§ RECORDS FOR PROCESSING
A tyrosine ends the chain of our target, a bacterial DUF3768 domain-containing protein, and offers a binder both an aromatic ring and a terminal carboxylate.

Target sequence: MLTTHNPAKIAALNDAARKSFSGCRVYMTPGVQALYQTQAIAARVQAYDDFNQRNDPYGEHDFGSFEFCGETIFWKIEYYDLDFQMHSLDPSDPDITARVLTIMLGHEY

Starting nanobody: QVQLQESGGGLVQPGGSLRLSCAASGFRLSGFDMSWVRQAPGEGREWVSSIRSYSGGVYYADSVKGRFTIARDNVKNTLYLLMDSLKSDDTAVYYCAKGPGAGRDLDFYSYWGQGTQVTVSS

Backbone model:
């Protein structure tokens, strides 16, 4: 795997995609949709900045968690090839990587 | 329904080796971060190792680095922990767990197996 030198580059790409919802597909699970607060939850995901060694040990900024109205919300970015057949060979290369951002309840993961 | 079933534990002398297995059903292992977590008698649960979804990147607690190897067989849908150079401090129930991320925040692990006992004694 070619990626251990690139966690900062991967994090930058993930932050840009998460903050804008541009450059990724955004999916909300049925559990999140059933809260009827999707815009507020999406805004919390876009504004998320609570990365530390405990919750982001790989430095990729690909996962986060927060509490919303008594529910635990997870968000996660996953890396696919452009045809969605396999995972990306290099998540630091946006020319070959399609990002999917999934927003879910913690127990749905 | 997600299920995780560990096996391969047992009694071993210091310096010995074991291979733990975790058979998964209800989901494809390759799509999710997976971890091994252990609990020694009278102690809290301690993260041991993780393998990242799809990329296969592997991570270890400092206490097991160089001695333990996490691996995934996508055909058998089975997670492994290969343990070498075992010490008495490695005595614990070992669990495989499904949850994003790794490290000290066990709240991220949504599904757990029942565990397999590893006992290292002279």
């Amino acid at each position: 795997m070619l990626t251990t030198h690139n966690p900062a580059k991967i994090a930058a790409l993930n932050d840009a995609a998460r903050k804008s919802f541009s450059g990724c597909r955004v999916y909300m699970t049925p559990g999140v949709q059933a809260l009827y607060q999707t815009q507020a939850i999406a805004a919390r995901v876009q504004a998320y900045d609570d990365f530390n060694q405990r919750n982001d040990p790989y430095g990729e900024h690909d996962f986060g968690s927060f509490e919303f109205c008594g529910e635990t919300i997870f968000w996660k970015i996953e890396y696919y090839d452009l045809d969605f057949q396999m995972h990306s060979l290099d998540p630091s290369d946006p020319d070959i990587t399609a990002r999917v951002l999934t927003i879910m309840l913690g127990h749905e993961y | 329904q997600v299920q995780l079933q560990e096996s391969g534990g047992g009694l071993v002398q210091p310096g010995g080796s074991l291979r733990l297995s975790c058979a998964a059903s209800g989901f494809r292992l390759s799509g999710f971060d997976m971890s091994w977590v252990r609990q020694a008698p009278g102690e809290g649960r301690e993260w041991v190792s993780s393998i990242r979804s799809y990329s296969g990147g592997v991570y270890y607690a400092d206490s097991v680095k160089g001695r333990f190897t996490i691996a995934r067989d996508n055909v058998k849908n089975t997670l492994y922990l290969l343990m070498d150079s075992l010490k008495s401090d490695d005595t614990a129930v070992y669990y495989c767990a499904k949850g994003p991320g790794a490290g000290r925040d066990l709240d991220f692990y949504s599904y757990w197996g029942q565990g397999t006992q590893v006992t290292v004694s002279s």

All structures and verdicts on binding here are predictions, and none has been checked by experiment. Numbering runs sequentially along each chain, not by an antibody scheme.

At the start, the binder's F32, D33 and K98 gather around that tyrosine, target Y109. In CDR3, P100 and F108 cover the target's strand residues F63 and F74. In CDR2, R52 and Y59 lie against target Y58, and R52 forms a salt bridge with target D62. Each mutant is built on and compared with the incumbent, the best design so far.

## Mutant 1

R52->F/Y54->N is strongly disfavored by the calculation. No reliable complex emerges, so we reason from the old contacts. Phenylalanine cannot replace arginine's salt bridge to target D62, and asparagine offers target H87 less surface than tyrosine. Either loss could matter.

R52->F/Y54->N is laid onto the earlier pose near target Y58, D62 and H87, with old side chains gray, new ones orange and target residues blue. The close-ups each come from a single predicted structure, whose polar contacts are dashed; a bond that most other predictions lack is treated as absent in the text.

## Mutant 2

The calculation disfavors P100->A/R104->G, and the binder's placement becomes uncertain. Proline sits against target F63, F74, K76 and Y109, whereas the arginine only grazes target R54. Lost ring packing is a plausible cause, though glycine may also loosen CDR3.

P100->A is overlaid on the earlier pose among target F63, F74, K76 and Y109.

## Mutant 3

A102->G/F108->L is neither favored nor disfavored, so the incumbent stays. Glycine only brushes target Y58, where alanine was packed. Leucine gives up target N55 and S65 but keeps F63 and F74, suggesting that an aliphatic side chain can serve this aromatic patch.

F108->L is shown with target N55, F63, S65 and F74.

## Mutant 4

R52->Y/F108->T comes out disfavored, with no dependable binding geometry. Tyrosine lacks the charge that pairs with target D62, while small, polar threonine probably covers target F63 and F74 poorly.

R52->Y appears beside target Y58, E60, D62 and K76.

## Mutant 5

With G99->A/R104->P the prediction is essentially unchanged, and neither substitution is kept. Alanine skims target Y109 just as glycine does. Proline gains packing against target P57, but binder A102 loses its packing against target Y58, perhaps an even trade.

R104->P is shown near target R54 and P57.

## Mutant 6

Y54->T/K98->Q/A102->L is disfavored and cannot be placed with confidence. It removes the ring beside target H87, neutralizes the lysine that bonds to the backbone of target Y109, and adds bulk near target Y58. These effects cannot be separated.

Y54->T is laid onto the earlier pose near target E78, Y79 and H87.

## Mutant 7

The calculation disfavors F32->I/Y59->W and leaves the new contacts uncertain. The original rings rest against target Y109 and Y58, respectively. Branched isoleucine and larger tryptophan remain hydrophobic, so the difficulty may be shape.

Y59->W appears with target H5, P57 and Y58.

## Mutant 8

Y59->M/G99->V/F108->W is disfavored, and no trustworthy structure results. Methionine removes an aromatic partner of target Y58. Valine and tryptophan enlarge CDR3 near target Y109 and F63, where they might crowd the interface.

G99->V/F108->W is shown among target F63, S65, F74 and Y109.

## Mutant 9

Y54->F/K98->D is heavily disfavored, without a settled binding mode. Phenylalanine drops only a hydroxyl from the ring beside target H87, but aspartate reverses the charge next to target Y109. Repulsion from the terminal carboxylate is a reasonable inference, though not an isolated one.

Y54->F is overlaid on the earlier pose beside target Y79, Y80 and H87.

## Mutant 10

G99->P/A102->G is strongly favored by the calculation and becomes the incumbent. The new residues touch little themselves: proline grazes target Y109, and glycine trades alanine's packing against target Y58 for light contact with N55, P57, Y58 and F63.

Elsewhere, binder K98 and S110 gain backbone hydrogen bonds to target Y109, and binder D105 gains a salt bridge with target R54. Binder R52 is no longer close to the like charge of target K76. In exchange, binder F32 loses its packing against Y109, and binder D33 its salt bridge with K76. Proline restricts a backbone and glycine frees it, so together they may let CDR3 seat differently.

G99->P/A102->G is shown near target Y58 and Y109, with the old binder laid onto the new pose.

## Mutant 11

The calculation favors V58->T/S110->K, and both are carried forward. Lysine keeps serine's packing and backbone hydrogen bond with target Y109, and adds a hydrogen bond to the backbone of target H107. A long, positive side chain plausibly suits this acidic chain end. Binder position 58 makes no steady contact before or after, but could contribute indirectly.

§ EXERCISE
Answer with one number: how many lines in the listing hold "offers".

§ RESULT OF THIS TASK
2